A fairer, greener and more efficient Barcelona

In a country as decentralised as Spain, local governments and large cities enjoy a great deal of autonomy but also often find themselves on the front line to respond to crises and the needs of their citizens. Since 2009, the Catalan capital has understood that cities are complex systems with interconnected components. Urban resilience requires integrated, inclusive, accountable and forward-looking solutions.

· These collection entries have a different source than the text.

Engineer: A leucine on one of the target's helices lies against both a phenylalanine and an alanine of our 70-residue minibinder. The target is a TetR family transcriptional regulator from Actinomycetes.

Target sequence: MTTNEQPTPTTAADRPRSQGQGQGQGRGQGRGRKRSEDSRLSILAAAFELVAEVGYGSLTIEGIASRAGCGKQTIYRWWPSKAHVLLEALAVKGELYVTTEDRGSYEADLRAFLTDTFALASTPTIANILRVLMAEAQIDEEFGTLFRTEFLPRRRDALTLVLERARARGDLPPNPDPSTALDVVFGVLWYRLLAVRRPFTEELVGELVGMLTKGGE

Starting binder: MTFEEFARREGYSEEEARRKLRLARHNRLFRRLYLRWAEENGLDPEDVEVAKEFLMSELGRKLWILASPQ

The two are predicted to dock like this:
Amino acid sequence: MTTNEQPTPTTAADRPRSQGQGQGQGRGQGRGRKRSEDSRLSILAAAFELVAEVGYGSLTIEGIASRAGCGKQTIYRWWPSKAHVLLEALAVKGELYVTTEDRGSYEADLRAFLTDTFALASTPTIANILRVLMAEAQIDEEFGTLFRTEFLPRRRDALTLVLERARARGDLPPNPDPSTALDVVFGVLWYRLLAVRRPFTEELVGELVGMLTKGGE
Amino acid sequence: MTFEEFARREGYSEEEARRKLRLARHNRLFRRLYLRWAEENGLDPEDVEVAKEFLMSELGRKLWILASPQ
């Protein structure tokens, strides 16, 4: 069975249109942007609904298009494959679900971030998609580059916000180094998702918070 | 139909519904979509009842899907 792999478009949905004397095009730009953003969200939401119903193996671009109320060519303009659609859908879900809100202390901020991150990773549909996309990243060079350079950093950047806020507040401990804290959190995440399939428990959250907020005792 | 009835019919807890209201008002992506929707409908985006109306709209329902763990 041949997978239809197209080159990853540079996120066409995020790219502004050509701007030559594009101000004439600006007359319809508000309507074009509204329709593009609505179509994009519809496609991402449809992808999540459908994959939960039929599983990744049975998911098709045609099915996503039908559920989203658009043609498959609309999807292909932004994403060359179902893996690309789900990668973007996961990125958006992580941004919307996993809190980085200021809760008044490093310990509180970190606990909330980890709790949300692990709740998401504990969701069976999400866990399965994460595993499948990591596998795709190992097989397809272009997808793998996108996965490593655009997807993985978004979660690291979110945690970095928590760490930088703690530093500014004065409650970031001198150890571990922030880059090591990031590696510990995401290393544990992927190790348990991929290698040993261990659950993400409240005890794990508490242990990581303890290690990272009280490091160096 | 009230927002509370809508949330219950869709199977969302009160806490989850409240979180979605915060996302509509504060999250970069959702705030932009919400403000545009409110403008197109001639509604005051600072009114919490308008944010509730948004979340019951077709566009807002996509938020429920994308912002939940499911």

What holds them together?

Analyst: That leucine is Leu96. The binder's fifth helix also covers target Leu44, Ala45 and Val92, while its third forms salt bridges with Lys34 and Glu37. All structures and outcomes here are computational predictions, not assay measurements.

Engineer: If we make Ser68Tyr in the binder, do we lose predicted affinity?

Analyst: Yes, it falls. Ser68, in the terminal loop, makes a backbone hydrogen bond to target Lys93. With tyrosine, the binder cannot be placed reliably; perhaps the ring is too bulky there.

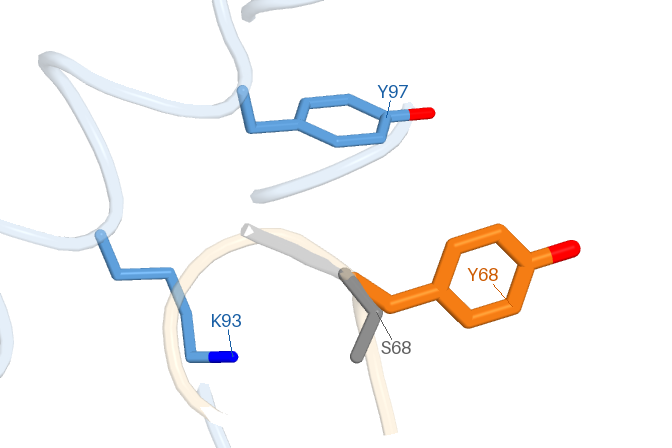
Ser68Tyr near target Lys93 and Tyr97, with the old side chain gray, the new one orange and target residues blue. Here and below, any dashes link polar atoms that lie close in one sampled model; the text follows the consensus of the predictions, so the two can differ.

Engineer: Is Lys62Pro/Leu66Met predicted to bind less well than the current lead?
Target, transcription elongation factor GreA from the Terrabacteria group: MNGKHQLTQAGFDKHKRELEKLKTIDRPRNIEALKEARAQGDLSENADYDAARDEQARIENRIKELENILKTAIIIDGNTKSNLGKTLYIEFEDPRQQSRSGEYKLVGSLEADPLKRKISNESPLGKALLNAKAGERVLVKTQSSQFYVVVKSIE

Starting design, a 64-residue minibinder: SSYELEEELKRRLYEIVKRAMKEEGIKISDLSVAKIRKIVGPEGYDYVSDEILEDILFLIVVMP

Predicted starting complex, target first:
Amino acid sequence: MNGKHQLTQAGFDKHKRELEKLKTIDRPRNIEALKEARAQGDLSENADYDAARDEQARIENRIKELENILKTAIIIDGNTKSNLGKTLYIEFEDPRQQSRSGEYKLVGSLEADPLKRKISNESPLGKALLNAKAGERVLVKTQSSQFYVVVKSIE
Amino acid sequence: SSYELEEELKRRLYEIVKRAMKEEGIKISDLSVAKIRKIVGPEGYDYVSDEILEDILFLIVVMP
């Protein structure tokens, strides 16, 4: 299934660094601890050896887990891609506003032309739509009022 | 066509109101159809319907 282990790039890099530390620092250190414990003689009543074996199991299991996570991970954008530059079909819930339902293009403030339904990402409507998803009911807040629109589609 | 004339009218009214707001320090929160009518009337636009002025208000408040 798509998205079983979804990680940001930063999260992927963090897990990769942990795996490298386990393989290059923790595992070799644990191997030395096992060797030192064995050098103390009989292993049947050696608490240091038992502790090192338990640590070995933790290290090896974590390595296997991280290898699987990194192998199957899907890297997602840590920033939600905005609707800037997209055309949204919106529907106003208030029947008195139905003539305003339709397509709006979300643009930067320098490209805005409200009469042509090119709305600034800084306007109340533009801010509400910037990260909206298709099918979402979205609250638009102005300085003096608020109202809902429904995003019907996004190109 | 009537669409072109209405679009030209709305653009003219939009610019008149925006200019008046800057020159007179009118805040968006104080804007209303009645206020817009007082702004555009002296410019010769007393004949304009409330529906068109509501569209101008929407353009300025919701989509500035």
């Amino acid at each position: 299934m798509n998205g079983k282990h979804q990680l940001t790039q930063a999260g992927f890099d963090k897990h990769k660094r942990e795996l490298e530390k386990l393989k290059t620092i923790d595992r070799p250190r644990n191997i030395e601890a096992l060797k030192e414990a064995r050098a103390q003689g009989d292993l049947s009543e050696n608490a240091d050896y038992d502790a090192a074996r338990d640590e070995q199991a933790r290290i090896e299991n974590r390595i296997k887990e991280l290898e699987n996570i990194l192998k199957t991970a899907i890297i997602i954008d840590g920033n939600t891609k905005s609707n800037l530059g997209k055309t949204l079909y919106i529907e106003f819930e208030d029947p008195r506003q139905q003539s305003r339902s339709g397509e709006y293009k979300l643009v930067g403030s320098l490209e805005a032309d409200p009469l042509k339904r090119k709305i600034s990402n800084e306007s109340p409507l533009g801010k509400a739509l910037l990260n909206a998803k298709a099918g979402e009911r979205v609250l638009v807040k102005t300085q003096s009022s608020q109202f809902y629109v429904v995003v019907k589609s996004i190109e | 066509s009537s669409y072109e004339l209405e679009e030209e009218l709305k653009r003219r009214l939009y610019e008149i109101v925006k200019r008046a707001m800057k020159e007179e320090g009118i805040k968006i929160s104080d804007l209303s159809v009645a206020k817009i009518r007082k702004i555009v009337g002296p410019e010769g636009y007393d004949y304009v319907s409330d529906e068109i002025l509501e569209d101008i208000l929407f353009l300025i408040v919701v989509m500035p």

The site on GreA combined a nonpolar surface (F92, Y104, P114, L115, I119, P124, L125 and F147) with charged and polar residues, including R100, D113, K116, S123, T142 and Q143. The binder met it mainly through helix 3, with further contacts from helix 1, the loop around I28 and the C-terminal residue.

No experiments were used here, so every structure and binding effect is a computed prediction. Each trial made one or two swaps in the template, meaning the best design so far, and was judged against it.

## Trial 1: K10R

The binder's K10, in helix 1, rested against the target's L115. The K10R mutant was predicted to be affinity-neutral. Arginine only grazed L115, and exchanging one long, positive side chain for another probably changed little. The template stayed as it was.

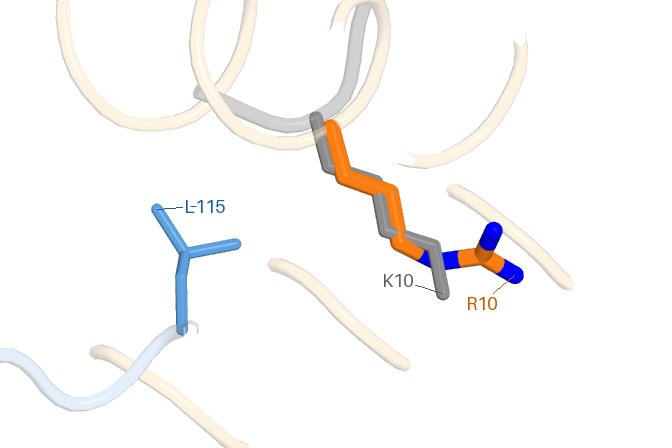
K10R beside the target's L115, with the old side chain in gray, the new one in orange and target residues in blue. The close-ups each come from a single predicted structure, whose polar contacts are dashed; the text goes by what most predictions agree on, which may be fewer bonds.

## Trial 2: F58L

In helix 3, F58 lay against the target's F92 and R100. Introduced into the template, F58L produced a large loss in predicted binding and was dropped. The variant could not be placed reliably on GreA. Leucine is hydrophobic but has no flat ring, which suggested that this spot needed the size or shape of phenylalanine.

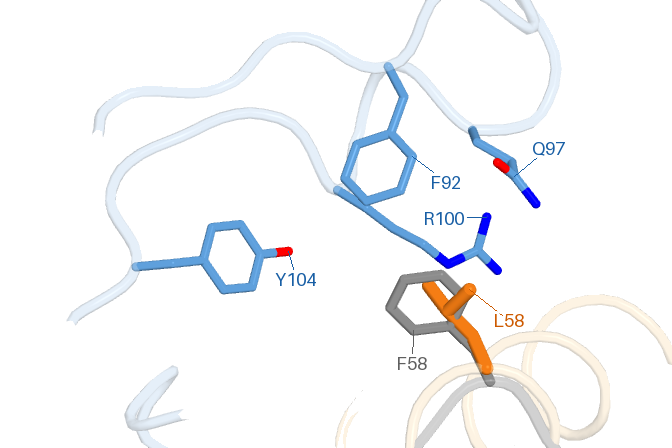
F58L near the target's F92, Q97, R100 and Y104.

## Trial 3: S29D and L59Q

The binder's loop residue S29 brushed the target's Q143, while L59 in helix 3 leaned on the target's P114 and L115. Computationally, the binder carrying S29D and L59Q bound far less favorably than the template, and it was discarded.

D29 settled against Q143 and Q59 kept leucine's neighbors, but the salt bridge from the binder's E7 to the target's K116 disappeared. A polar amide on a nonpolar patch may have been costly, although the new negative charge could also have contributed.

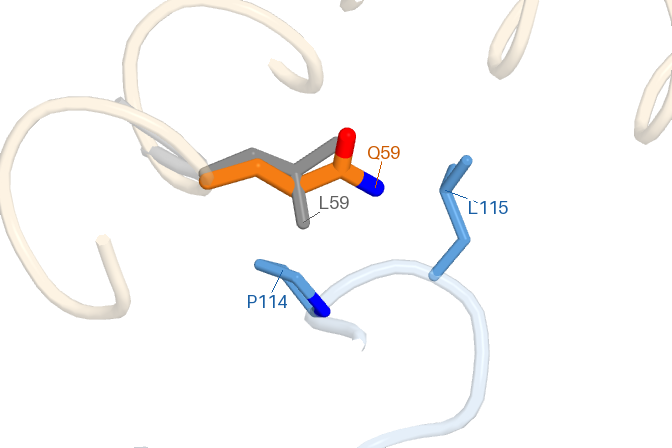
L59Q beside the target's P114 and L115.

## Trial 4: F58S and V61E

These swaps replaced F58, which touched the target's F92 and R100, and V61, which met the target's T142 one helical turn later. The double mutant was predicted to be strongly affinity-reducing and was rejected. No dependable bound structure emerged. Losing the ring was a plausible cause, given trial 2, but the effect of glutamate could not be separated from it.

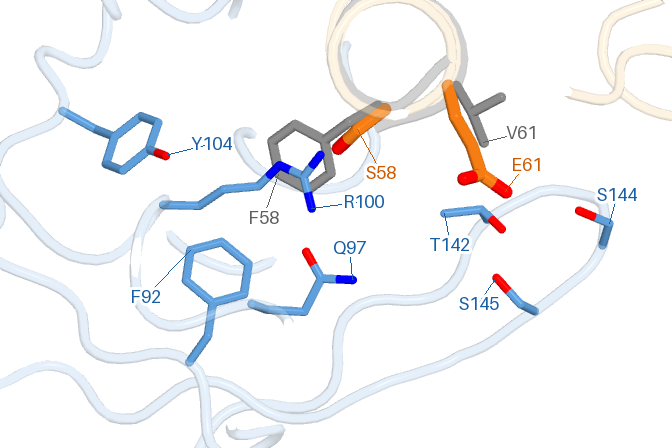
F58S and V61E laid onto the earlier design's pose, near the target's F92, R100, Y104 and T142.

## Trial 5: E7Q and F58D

© Kaspars Upmanis - Barcelona

© Kaspars Upmanis – Barcelona

Barcelona collaborates with UN-Habitat to implement actions of this type, both on its territory and abroad. For Emilia Saiz, from Barcelona and Secretary-General of UCLG (United Cities and Local Governments), the largest global organisation bringing together cities and local and regional governments, “governance and resilience are two concepts that must be addressed in an integrated way to build sustainable cities”.

Three priority areas

The Catalan capital has developed a sustainable and inclusive development strategy. Its public investments are made according to three priorities: the right to housing and essential services, the development of public spaces (accessibility, health, uses and social cohesion) and the ageing of the population (urban seniors are the most vulnerable economically speaking). 

This transformation work is essential to the transition from a reactive urban culture to a proactive one. The example of Barcelona should inspire other major cities to embark on the path of resilience, maximising investments and reducing the impact of shocks and stresses on their inhabitants.